Era Akhetaton, l'Orizzonte di Aton, fondata dal faraone Akhenaton attorno al quinto anno del suo regno e portata a termine come capitale verso il 1332 a.C., quando la corte fece i bagagli e tornò a nord. Il nome moderno, Tell el-Amarna, sovrappone il villaggio di el-Till ai Beni Amran, la tribù locale. Nessun antico egizio la chiamò mai così.
Ciò che rende Amarna straordinaria non è quello che resta in piedi, ma il fatto che sopra non sia mai stato costruito nient'altro. Le altre città egizie furono ricostruite per tremila anni; questa fu abitata una volta sola e poi lasciata, così la pianta di un'intera città antica giace pochi centimetri sotto la sabbia.
In breve
Nome antico: Akhetaton, l'Orizzonte di Aton
Dove: riva orientale del Nilo, nel governatorato di Minya, fra i villaggi di el-Till e el-Hagg Qandil
Distanze: circa 310 km a sud del Cairo, 60 km a sud di Minya, 75 km a nord di Asyut
Tempi di percorrenza: dalle 4,5 alle 5 ore dal Cairo; circa 1,5 ore da Minya
Costruzione: iniziata attorno all'anno 5 del regno di Akhenaton, completata entro l'anno 9, abitata per una quindicina d'anni
Biglietto del sito: 200 EGP (circa 4 USD) per i visitatori stranieri, con la tomba reale a pagamento separato
Orari: dalle 8 alle 16 secondo gli archeologi che vi scavano; il listino del Ministero indica dalle 8 alle 17
Tempo necessario: una giornata intera, due se vuole vedere anche le tombe sud
Spostamenti: tenga il veicolo per tutta la giornata. Il sito è troppo esteso per essere percorso a piedi.

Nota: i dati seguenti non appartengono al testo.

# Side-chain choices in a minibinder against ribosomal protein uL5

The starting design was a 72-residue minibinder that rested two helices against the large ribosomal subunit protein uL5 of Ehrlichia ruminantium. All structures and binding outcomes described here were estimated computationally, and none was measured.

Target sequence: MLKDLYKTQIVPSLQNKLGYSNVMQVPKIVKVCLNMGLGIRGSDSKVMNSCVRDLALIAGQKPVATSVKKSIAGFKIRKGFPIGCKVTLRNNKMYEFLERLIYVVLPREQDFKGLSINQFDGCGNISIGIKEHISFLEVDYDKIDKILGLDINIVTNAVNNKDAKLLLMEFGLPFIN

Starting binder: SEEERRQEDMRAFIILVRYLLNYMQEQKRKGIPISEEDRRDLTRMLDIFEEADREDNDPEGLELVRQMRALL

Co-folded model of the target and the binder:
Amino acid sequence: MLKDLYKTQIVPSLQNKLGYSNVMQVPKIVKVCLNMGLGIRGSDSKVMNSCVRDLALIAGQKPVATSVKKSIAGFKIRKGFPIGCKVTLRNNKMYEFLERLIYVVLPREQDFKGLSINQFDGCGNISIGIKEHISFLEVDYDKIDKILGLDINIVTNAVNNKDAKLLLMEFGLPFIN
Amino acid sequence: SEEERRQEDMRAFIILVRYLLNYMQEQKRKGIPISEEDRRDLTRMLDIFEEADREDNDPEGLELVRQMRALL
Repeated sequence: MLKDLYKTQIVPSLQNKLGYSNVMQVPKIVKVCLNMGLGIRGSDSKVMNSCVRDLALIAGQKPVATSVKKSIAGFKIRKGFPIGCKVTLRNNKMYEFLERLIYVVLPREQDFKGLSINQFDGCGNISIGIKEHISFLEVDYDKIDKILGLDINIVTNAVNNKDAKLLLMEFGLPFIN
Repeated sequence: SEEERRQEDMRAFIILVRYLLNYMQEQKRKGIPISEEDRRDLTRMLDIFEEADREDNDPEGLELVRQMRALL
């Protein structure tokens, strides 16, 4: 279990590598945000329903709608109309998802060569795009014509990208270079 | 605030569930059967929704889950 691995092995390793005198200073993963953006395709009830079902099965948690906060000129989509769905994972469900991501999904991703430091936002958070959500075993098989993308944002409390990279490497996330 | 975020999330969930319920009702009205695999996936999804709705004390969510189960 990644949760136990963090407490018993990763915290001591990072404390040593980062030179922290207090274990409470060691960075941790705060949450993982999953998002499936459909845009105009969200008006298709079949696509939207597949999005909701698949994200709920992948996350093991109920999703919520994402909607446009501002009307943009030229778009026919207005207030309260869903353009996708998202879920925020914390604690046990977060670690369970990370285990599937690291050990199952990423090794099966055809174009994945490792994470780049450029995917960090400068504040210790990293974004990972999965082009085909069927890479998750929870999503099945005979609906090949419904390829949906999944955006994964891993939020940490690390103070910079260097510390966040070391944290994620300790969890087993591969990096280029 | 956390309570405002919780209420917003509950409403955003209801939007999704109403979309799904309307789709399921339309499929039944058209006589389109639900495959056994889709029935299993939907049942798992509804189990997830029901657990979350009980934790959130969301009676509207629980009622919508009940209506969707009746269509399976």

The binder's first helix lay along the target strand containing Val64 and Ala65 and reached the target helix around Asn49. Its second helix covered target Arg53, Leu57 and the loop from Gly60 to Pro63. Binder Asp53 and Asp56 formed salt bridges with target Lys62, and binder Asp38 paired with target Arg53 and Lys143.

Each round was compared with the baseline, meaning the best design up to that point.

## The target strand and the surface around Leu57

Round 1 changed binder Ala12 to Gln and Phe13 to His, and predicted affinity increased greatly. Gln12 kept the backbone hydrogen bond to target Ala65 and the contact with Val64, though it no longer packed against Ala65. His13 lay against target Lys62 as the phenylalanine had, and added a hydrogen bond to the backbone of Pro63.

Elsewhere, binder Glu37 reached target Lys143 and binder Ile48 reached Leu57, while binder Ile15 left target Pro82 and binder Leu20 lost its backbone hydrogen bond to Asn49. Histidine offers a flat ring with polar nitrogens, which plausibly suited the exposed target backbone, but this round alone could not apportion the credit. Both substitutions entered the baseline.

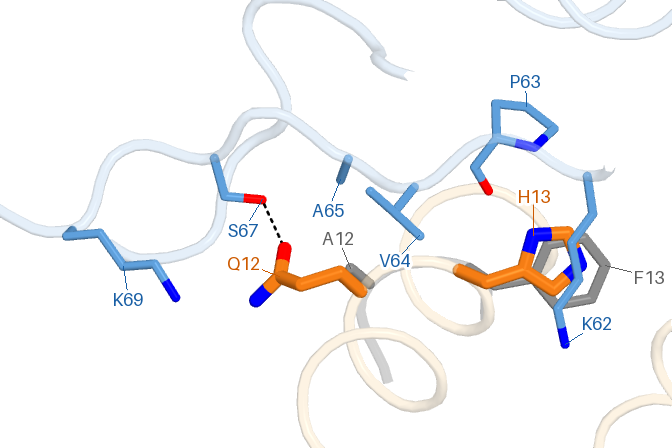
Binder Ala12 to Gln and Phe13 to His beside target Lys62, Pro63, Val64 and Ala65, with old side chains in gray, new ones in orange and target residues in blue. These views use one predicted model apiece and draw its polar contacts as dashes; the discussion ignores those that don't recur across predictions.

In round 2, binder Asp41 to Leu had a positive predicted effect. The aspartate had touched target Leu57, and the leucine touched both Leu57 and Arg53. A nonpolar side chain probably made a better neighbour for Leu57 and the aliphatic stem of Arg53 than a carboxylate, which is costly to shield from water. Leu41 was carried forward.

Dove si trova Amarna e perché Akhenaton scelse questo luogo
La ragione dichiarata da Akhenaton per la scelta del luogo è che non apparteneva a nessuno. I testi delle stele di confine insistono sul fatto che quella terra non era di alcun dio, di alcuna dea, di alcun sovrano e di alcun funzionario, e che fu Aton stesso a indicarla. La geografia diede una mano: vista dal fiume, la breccia nelle falesie orientali dove il Wadi Reale penetra verso l'interno somiglia al geroglifico dell'orizzonte, un disco solare che sorge fra due colline. E poi il sito sta a metà strada fra Menfi e Tebe.
La città si sviluppava in modo discontinuo per circa sei chilometri lungo il fiume. La Città Centrale ospitava il Grande Tempio di Aton, il Piccolo Tempio di Aton, il Grande Palazzo e gli uffici dell'amministrazione; l'abitato fitto della Città Principale si estendeva per 2,7 chilometri verso sud, mentre il Palazzo Nord e il Palazzo Nord sul Fiume, dove con ogni probabilità viveva la famiglia reale, si trovavano a monte.
La religione che costruì una città
Akhenaton salì al trono come Amenhotep IV, Amon è soddisfatto. Nel quinto anno di regno cambiò nome in Akhenaton, all'incirca Colui che è utile ad Aton, e vincolò lo Stato a un unico dio visibile: il disco solare, raffigurato come un cerchio con raggi che terminano in piccole mani. Le date del suo regno restano incerte: gli egittologi lavorano con il 1353-1336 a.C. oppure con il 1351-1334 a.C.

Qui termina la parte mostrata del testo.